Patches sending and applying through mail from terminal

The task assigned was to research the way in which patches can be formatted, send and then applied all directly from git via email. I had to find out the way in which this is to be done. Apparently this is the way in which patches are used in the official circles.

Thursday 29 September 2016

Sending patches from mail

I explored various tools for sending and receiving mails locally from the terminal for the purposes of using them for git send-email.

Wednesday 28 September 2016

Binding the device to the driver

Binding is the process of assigning a piece of hardware to a piece of software. The USB dongle I was using today when plugged into the Linux machine was getting picked up by the other USB modules running in the system. What I wanted was for it to be picked up by the driver module that I wrote. This would be verified by when the init function is called and the corresponding message is shown in the dmesg logs. Somehow the binding was not happenning by itself so I had to do it manually. It involved disabling a couple of USB modules and then re forming some symbolic links.

Tuesday 27 September 2016

USB module registeration

As an example and a way to teach my self I registered a demo driver module for USB on the Linux machine.

Friday 23 September 2016

Testing USB driver and Trying out DK

First of all I tried using DK with the USB dongle for BlueNRG. It worked. The dongle was responding and everything. The format was difficult to understand but still getting the response paved way to two things, one it proves that the USB dongle is working and second it gives a way in which DK can be used.
Next order of business was to test the small USB module I have written for the USB dongle by actually inserting the dongle into the system and checking out what happened.
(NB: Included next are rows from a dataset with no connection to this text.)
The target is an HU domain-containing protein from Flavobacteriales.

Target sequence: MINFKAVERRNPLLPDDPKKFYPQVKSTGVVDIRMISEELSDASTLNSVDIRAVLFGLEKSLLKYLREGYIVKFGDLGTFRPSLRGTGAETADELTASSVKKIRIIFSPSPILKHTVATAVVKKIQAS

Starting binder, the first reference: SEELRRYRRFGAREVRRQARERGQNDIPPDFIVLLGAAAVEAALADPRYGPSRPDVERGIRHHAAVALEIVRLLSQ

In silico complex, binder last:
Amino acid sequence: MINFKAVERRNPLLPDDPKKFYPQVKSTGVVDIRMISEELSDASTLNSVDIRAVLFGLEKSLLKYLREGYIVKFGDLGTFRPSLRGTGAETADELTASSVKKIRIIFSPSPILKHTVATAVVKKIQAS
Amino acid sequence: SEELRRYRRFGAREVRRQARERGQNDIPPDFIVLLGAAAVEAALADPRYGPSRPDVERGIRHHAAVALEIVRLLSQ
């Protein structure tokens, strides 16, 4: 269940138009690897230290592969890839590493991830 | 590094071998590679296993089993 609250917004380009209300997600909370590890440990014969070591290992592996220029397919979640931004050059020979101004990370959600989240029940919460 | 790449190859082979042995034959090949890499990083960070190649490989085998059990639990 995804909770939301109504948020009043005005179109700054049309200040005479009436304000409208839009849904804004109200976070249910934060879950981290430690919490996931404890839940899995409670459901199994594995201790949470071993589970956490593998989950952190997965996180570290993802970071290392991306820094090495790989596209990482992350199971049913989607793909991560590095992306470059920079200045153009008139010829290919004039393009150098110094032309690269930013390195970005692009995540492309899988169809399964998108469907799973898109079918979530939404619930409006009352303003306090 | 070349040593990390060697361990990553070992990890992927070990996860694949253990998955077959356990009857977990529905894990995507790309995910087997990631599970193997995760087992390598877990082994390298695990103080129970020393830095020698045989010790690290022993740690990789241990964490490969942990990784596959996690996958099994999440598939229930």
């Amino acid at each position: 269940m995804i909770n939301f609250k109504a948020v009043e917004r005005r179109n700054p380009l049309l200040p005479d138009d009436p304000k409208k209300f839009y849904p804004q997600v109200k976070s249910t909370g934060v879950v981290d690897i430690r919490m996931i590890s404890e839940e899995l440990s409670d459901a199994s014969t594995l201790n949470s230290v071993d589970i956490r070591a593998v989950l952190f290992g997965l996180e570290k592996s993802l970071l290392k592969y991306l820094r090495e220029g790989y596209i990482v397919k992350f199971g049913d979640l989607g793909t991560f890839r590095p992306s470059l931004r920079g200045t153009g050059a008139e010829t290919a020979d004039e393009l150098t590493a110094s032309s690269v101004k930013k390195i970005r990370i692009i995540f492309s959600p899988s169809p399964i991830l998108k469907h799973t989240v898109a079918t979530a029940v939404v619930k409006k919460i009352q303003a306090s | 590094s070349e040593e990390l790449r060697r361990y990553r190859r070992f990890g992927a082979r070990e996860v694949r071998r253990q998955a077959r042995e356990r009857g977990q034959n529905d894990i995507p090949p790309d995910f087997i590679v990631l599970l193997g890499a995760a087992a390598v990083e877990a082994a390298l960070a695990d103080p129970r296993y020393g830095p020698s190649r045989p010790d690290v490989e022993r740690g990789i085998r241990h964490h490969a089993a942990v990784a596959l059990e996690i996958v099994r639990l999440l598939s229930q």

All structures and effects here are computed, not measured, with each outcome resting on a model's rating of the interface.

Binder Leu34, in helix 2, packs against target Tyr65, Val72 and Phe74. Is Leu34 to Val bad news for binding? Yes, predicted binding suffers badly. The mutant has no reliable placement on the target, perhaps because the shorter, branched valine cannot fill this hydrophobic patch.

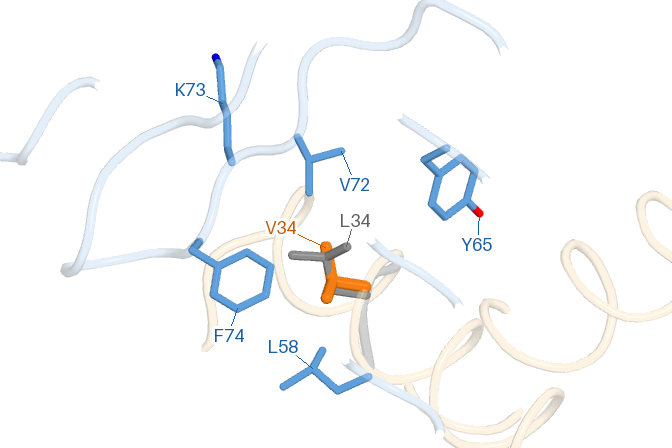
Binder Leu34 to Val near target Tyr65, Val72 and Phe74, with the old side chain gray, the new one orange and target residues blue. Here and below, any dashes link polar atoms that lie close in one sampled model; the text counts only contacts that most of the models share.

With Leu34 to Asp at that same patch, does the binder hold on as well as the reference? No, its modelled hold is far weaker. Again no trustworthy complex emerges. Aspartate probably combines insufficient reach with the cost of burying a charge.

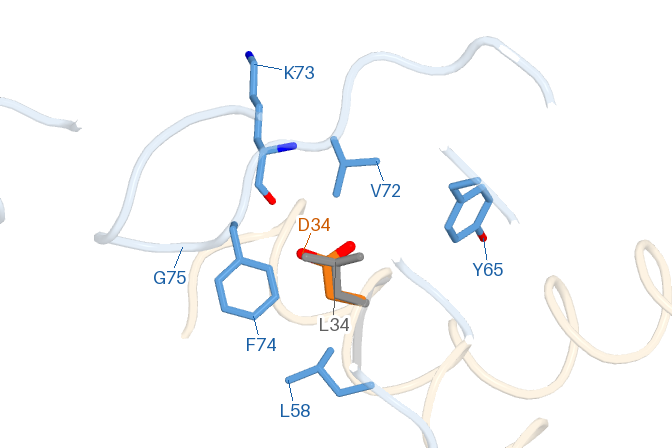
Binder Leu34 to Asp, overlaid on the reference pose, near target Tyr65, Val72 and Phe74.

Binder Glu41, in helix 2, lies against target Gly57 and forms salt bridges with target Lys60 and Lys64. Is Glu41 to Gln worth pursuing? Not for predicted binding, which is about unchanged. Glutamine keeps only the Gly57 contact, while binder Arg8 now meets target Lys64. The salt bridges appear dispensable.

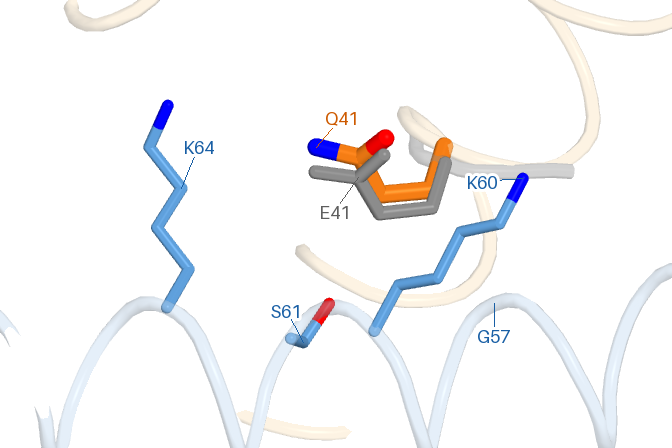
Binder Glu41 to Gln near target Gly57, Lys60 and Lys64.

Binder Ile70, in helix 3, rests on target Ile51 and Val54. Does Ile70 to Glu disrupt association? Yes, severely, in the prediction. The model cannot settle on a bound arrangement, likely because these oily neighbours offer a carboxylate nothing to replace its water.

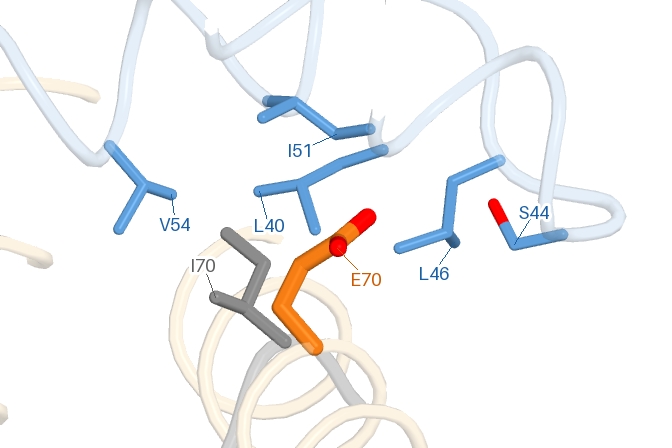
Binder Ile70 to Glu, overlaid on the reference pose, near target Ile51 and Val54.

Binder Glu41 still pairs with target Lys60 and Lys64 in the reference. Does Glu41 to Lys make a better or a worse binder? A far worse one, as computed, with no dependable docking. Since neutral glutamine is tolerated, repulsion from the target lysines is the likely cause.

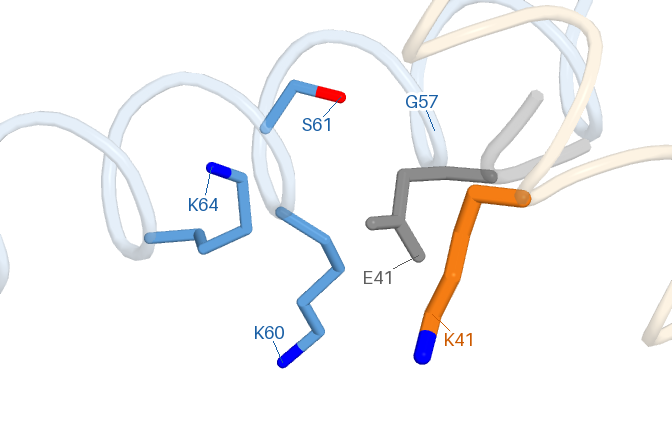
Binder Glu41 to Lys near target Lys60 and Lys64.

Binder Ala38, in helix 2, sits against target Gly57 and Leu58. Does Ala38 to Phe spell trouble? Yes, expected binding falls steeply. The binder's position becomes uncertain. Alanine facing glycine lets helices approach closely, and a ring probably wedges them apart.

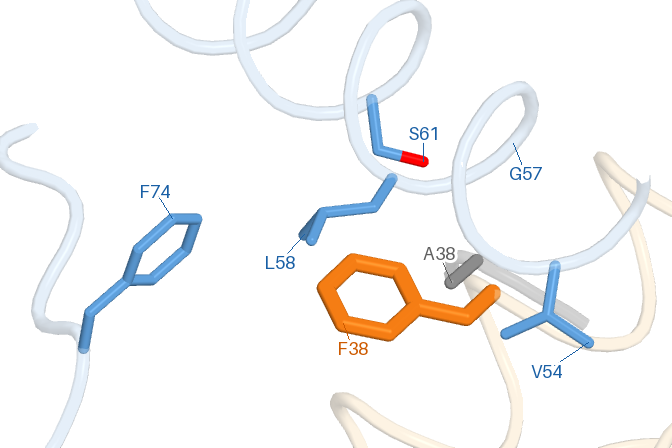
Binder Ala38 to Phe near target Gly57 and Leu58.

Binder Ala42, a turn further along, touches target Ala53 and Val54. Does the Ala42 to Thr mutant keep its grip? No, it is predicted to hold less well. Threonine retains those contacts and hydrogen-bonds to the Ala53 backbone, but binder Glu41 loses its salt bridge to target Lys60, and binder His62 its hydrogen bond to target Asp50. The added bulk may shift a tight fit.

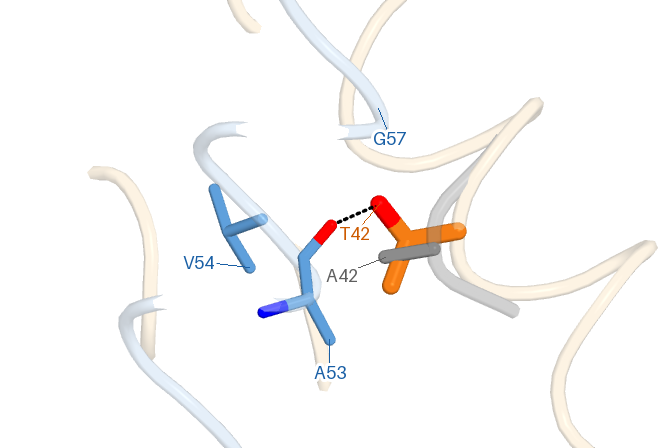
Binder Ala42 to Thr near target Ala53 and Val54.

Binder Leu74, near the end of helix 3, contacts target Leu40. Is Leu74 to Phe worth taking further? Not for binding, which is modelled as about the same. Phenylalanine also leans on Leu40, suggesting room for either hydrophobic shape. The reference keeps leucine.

Thursday 22 September 2016

vhci in buildroot

Based on my previous work with vhci, I was happy with how one is able to test things without actually an adapter in the system. Since the 2089 board also does not have the adapter, I had to include to vhci in it. At least that is what I wished. But as it turned out that buildroot does not have any possible way of including vhci. This made me drop the whole idea.
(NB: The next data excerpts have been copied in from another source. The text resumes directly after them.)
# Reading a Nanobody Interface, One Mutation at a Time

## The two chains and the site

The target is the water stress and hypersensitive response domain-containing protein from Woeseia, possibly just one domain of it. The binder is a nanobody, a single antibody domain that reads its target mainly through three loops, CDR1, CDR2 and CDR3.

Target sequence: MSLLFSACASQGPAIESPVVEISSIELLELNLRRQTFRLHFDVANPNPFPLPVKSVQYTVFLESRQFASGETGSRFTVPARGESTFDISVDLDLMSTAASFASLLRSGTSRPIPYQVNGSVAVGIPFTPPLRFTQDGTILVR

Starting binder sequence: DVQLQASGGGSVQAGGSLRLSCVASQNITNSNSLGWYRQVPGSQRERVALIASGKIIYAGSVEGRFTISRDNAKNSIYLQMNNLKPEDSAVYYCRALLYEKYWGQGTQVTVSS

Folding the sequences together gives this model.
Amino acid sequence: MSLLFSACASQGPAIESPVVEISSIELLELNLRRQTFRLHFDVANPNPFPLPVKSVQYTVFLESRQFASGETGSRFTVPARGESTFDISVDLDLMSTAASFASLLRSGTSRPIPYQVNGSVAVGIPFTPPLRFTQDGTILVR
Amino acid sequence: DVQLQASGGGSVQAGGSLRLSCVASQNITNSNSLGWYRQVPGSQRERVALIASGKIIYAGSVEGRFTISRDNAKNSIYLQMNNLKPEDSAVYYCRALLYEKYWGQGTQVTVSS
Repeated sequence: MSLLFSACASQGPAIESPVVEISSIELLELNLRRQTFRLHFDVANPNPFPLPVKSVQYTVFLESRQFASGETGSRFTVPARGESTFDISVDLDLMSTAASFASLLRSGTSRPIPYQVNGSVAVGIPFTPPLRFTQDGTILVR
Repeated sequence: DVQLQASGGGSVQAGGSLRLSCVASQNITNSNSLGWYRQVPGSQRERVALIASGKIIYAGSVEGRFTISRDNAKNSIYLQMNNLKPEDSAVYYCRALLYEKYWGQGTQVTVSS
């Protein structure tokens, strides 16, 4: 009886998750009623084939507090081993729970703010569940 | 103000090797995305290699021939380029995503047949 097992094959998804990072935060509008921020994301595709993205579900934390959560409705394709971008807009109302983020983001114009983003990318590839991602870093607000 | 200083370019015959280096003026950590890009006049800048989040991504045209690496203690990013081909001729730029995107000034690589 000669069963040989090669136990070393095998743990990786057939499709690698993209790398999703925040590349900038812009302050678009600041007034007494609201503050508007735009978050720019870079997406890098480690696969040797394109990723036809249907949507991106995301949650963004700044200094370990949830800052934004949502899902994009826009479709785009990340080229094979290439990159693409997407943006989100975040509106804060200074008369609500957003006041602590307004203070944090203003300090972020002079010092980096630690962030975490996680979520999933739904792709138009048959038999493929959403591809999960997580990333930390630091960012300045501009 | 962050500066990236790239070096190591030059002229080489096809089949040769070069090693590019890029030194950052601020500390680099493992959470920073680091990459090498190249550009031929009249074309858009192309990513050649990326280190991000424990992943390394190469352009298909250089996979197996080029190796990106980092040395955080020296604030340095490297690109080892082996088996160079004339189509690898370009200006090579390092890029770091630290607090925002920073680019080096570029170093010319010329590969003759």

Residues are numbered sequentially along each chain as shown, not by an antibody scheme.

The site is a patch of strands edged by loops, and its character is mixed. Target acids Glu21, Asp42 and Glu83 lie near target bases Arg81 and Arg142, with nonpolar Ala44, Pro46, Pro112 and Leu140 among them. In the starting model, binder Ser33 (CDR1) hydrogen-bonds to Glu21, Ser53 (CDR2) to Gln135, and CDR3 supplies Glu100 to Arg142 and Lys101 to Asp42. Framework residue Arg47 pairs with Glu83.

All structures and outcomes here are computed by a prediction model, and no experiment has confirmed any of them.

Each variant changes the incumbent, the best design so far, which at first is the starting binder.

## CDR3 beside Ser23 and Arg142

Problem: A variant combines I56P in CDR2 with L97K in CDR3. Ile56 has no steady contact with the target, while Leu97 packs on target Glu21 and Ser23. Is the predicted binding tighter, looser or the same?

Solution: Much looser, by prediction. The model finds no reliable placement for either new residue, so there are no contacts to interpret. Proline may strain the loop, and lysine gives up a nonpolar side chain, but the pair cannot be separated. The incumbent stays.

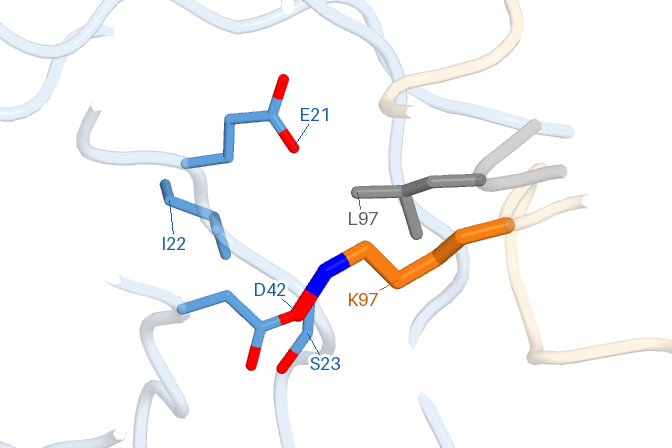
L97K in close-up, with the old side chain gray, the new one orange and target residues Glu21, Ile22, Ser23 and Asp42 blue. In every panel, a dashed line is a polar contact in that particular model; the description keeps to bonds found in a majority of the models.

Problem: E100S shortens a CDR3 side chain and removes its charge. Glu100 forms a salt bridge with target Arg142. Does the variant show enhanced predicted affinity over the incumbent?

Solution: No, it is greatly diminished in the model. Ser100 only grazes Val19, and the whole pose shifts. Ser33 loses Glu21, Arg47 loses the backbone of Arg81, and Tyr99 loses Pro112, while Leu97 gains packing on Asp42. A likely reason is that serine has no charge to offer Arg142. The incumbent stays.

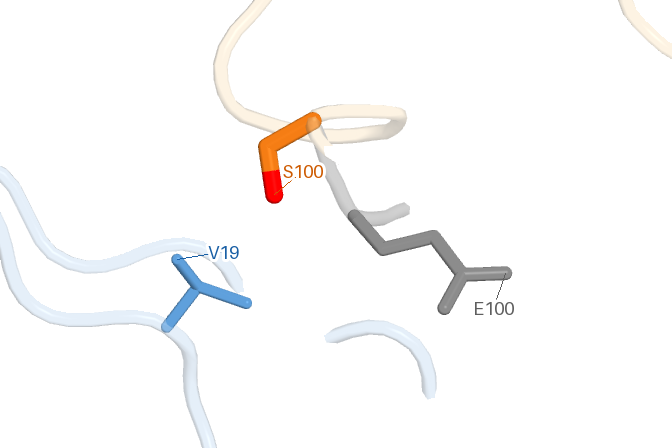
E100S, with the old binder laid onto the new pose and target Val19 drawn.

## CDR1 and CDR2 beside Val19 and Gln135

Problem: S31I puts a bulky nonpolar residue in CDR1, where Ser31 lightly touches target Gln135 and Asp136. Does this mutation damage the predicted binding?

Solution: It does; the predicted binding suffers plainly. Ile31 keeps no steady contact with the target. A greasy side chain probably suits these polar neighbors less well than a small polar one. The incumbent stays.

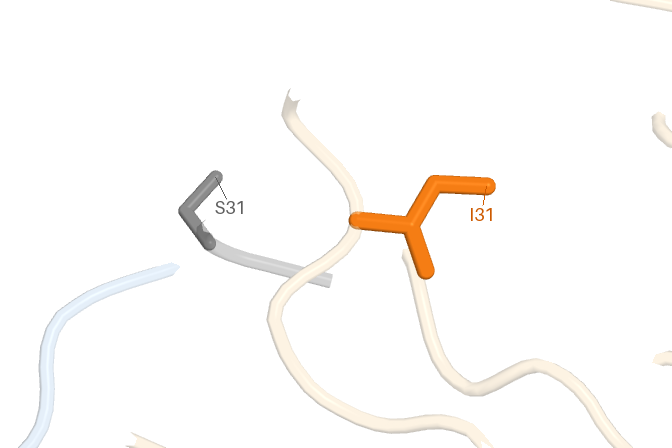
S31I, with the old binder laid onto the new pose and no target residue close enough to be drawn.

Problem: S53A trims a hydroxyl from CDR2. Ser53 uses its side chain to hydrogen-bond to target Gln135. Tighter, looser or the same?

Wednesday 21 September 2016

Enabling Bluetooth in 2089 board

The 2089 board is a beast, at least from the looks of it. I have been told that it is the best board for development considering its awesome debugging support using the ST link debugging utility. The kernel image and rootfs was of course to be prepared using buildroot. And in the rootfs I had to enable the Bluetooth support. The task seemed easy enough but just as I included the packages, the system stopped booting. So there was that.

Tuesday 20 September 2016

Virtual HCI

Bluez has this thing called VHCI which basically let's you play around acting like you are using a Bluetooth adapter when actually you are not using any. This is helpful for testing things when you don't actually have the adapter. Today was about checking VHCI out and exploring it.

Friday 16 September 2016

VHCI

I was assigned this task of exploring what VHCI is and hor it interacted with the rest of the Bluez stacck. But as is the case with most Linux related things, the documentation was hard to understand and there wasn't much coverage online about this. So gathering information and making sense of it all was difficult.
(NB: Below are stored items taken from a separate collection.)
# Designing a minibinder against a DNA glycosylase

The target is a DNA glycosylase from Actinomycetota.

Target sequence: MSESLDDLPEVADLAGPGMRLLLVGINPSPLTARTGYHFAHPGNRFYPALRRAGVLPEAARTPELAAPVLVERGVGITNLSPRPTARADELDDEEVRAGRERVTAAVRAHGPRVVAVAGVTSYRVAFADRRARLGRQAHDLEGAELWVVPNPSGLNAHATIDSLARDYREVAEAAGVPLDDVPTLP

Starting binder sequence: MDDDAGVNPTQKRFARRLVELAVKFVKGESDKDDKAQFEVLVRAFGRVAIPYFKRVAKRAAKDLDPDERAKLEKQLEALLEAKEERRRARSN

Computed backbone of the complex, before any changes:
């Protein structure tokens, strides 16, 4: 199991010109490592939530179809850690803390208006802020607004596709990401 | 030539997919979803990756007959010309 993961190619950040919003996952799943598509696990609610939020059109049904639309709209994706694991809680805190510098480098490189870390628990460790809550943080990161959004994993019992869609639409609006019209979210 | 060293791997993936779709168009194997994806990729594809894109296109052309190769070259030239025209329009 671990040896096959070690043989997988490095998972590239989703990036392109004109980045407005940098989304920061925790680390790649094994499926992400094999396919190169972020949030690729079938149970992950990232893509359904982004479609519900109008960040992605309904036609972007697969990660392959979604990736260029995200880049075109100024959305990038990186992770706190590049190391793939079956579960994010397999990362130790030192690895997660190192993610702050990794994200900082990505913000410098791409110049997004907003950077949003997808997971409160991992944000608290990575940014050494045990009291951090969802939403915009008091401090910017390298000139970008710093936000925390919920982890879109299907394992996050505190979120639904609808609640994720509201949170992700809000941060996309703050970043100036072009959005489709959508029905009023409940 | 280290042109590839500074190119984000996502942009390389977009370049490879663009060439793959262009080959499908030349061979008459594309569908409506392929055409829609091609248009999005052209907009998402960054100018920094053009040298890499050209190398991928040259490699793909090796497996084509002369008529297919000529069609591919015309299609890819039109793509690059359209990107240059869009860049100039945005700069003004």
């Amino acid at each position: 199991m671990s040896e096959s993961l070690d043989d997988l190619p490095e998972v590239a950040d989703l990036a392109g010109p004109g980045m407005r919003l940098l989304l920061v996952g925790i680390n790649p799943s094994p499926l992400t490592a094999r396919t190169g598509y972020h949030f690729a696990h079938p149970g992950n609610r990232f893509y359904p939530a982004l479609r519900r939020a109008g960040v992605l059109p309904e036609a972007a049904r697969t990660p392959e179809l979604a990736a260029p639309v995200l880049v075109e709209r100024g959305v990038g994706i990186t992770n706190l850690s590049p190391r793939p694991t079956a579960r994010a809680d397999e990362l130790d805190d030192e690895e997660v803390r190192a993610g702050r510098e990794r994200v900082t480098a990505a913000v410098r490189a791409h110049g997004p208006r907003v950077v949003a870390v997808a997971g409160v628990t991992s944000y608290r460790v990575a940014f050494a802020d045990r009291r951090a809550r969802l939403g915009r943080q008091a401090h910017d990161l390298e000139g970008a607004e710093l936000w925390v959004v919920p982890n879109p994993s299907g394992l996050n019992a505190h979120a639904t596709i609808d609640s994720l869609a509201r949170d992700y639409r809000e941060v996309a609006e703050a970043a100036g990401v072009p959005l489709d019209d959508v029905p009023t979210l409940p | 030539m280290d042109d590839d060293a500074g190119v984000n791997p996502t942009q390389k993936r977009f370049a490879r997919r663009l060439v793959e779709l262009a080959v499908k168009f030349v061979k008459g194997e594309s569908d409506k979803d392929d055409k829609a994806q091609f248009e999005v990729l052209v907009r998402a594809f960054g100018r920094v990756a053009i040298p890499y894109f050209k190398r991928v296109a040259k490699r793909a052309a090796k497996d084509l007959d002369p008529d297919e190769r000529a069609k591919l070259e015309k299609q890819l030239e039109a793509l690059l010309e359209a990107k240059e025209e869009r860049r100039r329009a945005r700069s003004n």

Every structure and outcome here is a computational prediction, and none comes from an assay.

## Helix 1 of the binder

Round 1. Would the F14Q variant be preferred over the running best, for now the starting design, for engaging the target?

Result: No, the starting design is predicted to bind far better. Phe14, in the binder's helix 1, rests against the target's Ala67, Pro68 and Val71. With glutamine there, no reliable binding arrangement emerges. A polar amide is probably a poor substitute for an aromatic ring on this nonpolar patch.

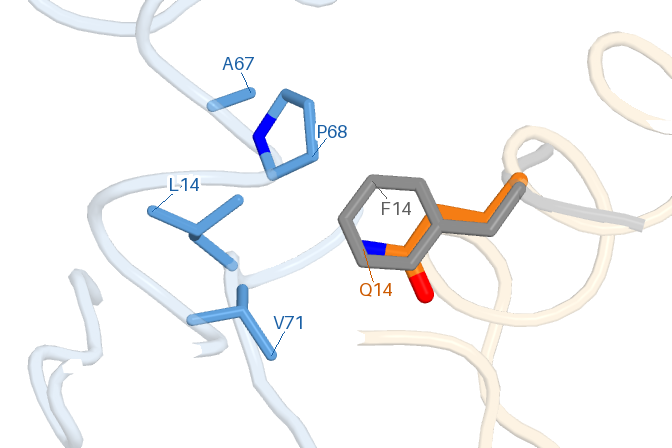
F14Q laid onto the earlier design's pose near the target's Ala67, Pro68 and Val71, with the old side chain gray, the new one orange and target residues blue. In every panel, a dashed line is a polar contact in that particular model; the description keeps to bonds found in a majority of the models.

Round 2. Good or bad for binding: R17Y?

Thursday 15 September 2016

Testing the NFC setup using ddd

DDD is a graphical version of the famous gdb debugger. I had to test using ddd, the NFC setup on the 2089 board. The debugging involved taking traces and checking to see if any errors happen.

Friday 9 September 2016

Starting things out

Today I tried to use BlueNRG DK. And then started with the 2089 board setup with STMC debugger.

Wednesday 7 September 2016

Bluez study

Studied the user tools offered by BlueZ and established a tentative flow of commands from the userspace to the kernel side drivers.

Tuesday 6 September 2016

Demo platform driver

Made an entry in the DTS (after learning previously that this is something that needs to be done) and then tested to see if reacted to a demo platform driver. It did.

Monday 5 September 2016

Kernel build with varied configurations

I was asked to build the kernel for BeagleBone Black with at least five different configurations.
I also continued the study of BlueNRG datasheet.